Officials say they will make wide-ranging changes, including stricter federal rules for hedge funds, credit rating agencies and mortgage brokers, and greater oversight of the complex financial instruments that contributed to the economic crisis.

Broad new outlines of the administration’s agenda have begun to emerge in recent interviews with officials, in confirmation proceedings of senior appointees and in a recent report by an international committee led by Paul A. Volcker, a senior member of President Obama’s economic team.

I wouldn’t know what “derivatives like credit default swaps” were if I were pissing on one of them, likewise for a “hedge fund“. But I do know that the Bush flunkies fucked this up so bad that anything done to put it right should be met with a hallelujah chorus or two.

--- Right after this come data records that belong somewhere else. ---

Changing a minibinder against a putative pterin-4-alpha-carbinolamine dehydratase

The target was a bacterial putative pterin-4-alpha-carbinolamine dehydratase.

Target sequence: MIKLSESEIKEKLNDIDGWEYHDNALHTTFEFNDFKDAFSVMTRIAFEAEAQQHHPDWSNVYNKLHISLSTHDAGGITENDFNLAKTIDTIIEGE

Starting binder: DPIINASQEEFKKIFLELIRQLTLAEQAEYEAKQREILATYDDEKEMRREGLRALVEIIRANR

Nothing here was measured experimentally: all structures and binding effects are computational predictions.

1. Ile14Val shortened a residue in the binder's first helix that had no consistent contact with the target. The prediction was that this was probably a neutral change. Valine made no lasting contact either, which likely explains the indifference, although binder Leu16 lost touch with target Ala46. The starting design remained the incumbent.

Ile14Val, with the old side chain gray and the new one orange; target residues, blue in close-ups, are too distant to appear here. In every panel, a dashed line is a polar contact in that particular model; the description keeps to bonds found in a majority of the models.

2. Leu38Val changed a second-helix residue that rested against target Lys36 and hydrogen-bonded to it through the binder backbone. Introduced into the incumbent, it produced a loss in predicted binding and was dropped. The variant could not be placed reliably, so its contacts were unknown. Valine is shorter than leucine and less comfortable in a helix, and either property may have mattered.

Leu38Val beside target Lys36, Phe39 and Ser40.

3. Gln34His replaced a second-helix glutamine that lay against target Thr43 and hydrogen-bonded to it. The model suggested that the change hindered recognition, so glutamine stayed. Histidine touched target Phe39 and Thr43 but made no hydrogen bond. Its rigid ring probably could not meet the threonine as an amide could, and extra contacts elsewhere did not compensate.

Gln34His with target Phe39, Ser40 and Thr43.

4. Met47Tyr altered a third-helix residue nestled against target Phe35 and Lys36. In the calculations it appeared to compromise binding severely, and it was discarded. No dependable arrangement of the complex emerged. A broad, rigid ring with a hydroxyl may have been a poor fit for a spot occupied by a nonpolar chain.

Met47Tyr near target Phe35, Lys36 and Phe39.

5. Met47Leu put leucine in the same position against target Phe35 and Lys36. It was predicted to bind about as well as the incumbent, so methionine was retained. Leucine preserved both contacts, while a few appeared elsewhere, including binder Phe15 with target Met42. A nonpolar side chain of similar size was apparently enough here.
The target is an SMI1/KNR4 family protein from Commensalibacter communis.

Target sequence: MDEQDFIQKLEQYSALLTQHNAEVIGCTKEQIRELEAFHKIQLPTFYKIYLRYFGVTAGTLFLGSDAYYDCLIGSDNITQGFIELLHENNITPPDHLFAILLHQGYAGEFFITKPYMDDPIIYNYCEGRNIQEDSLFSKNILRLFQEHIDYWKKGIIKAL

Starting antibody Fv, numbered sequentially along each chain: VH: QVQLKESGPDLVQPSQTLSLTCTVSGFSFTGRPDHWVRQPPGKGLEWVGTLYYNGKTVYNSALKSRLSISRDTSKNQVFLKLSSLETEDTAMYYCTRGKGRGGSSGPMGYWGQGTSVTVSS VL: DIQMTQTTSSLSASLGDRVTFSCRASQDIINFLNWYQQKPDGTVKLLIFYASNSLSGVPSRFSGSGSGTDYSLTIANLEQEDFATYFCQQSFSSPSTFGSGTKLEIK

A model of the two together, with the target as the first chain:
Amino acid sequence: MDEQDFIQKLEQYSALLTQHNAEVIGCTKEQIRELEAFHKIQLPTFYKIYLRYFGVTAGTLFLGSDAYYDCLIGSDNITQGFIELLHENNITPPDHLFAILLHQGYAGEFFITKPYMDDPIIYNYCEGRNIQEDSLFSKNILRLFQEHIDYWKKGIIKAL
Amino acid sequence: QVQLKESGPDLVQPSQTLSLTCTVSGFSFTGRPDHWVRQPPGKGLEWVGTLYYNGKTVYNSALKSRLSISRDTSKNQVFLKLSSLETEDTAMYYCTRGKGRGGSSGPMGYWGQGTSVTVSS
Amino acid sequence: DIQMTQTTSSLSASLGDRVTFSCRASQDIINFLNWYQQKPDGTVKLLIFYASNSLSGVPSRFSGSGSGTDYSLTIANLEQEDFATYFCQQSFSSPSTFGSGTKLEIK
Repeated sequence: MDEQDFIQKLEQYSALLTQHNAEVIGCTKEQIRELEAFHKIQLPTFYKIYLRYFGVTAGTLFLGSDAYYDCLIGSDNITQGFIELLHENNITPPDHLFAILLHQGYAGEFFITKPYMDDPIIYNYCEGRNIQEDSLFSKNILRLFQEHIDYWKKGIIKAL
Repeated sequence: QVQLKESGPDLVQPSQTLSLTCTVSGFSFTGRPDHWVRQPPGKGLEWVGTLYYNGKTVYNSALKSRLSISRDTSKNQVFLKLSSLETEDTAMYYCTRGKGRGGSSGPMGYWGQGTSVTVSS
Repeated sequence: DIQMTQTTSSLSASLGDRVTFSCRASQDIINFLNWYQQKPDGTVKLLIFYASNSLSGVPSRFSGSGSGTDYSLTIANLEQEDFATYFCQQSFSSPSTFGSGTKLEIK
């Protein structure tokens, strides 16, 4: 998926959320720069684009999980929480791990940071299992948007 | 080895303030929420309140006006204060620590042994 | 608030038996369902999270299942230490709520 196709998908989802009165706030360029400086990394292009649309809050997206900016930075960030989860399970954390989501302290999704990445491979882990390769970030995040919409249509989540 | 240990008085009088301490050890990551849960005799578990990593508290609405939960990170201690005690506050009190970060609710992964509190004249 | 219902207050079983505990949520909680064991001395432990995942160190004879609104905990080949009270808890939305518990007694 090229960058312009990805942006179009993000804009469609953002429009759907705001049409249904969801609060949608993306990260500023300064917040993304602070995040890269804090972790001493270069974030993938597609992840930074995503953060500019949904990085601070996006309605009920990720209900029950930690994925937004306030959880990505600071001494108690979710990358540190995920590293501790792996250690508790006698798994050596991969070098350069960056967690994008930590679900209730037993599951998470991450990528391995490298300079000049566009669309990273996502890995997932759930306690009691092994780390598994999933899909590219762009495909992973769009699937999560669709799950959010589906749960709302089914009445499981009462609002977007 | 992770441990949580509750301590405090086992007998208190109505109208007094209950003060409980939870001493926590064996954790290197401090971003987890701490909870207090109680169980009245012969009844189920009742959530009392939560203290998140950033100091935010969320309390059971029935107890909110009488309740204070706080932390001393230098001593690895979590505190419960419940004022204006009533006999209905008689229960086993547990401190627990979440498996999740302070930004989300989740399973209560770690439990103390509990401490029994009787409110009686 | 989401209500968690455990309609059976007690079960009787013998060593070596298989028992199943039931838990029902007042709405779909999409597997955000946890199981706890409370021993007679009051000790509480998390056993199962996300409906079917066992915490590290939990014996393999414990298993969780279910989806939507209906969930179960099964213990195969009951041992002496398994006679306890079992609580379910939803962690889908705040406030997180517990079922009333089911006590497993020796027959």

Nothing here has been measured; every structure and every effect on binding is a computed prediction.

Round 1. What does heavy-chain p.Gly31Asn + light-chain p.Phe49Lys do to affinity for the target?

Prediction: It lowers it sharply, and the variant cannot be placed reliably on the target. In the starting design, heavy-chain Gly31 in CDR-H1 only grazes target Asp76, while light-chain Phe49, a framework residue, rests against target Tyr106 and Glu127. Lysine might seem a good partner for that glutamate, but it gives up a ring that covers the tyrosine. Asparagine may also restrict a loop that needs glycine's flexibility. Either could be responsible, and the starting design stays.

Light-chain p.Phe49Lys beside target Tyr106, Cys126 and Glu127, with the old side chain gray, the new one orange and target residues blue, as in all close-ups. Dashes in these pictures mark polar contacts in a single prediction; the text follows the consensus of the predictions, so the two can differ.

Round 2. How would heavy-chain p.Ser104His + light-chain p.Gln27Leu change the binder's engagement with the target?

I especially loved the part about more control over the credit reporting agencies. It seems that companies could purchase credit ratings.

The core problem, they said, is that the agencies are paid by companies to help them structure financial instruments, which the agencies then grade.

“Until we deal with the compensation model, we’re not going to deal with the conflict of interest, and people are not going to have confidence that the ratings are worth relying on, worth the paper they’re printed on,” Mary L. Schapiro said in testimony earlier this month before being confirmed by the Senate to head the Securities and Exchange Commission.

It says here that the agencies are paid by companies to help them…cheat! I had no idea that you could buy a credit rating! Hey Equifax, how much for an 800? I’ll put it on my credit card, he he.